The fossil is believed to represent a shark caught in a transitional evolutionary stage between a more bony frame and modern-day cartilaginous skeleton. This adds to growing evidence that sharks are less primitive creatures than scientists previously believed.
"Our shark more or less nails that theory, because here we have a heavily mineralized type of cartilage in the skeleton, which contains remnant bone cells," Professor John Long, a paleontologist at Flinders University, said in a blog post. "It's almost a missing link condition showing that early sharks had a lot more bone in their skeleton, and that just before modern sharks evolved they lost the bone, with only the soft cartilage remaining."
It was long thought that sharks and rays, because they have a cartilaginous skeleton, were part of a primitive evolutionary pathway, and that more bony fish were the advanced species. But it appears that the opposite may be true.
According to Long, sharks from the Devonian Period are not well known and most research is based on fossilized teeth. Their shark (found in the Gogo Formation in Western Australia, which was once a tropical reef), on the other hand, is rare because of how complete it is, and therefore paints a better picture of modern sharks' evolutionary past.

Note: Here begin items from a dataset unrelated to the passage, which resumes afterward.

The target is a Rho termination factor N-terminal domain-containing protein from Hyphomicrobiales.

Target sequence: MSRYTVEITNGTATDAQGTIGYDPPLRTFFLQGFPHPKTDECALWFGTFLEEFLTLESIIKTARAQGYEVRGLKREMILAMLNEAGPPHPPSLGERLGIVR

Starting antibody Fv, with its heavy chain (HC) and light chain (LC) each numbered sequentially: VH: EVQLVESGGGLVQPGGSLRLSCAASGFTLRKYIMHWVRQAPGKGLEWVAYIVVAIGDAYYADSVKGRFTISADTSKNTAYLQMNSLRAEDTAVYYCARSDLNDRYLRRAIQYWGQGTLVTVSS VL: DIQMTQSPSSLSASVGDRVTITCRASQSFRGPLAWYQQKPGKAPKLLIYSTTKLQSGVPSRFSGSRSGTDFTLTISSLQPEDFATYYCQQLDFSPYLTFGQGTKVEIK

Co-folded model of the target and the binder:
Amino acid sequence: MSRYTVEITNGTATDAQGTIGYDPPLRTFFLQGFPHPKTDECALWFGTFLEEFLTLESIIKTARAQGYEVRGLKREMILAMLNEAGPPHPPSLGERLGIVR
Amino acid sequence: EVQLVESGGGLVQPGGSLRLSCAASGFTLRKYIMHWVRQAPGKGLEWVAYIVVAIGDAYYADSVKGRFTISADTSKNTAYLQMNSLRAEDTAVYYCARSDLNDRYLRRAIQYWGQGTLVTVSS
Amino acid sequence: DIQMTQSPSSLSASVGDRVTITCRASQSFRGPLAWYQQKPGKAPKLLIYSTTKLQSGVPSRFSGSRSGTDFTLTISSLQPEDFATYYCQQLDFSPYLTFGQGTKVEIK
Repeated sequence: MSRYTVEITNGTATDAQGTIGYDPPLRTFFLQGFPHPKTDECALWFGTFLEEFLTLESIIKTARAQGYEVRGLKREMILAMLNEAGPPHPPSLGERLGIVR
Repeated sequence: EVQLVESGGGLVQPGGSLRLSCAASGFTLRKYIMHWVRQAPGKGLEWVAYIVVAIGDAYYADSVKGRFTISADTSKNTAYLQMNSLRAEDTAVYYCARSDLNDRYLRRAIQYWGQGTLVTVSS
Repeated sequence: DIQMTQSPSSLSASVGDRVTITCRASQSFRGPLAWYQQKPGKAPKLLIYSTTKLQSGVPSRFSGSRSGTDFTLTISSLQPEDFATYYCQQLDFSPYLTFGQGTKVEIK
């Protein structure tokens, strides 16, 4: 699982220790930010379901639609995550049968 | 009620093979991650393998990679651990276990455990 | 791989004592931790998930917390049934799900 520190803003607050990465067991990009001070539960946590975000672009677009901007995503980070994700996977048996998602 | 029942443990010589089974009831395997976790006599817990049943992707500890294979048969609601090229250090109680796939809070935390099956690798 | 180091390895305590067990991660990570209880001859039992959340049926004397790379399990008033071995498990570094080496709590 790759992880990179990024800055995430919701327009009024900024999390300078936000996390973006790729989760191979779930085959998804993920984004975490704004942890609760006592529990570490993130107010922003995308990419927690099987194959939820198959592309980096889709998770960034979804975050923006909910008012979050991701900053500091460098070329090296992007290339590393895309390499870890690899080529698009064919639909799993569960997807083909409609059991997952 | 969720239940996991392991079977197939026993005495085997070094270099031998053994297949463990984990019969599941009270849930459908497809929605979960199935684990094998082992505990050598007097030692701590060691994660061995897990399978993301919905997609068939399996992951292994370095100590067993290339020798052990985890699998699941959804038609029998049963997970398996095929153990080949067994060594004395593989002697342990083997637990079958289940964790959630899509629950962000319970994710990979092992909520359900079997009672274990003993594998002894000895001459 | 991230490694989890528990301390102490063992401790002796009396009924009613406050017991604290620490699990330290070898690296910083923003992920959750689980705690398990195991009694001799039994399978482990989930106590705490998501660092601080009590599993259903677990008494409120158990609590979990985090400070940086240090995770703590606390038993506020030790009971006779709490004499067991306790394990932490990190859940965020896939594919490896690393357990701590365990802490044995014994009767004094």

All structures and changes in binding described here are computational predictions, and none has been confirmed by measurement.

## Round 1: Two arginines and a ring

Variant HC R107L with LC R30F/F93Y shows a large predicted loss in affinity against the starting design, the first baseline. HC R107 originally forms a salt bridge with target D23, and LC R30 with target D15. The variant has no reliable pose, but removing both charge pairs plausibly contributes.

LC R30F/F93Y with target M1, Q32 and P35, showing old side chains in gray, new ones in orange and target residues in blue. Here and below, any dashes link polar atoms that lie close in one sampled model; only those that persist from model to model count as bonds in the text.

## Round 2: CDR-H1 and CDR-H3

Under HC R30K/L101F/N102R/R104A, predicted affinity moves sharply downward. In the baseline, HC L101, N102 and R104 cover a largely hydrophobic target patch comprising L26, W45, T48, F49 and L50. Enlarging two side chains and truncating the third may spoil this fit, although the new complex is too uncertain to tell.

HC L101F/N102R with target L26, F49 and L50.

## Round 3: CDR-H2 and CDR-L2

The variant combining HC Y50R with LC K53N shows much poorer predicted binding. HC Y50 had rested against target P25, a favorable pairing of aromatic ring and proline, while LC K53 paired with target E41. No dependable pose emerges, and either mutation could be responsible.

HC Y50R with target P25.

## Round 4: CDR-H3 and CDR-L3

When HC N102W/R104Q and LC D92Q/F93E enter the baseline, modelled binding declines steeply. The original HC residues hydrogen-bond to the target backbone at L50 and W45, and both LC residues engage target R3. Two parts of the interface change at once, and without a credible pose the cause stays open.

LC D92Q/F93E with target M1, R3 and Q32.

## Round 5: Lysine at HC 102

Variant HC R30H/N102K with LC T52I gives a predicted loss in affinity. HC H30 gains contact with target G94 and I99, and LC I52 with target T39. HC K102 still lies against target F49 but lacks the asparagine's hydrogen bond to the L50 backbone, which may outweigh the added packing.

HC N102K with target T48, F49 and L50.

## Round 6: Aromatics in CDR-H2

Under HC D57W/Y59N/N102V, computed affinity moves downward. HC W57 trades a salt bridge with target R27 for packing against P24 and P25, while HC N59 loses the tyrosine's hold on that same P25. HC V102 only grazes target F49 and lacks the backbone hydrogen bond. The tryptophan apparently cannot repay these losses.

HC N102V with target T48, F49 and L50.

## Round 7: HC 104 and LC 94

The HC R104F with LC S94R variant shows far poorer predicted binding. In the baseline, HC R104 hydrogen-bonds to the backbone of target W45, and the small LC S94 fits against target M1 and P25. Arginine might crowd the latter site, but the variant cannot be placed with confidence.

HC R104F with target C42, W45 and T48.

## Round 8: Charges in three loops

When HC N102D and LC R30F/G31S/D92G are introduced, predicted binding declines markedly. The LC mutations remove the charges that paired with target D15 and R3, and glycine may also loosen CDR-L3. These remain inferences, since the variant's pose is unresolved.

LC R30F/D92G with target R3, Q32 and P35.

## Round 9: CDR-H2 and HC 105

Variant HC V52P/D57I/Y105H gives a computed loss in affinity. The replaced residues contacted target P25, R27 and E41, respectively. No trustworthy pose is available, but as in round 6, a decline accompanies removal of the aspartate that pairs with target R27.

"This is a partial articulated skeleton, with the jaws and shoulder and all the teeth and scales, but best of all, we have acid-etched the fossils out of the rock, so they are three-dimensional, uncrushed and perfect. It's the first time a shark of that age has been prepared in that manner," Long said.
The authors conclude from their remarkable discovery that sharks may be "more evolutionarily derived," and are likely to be descended from bony ancestors.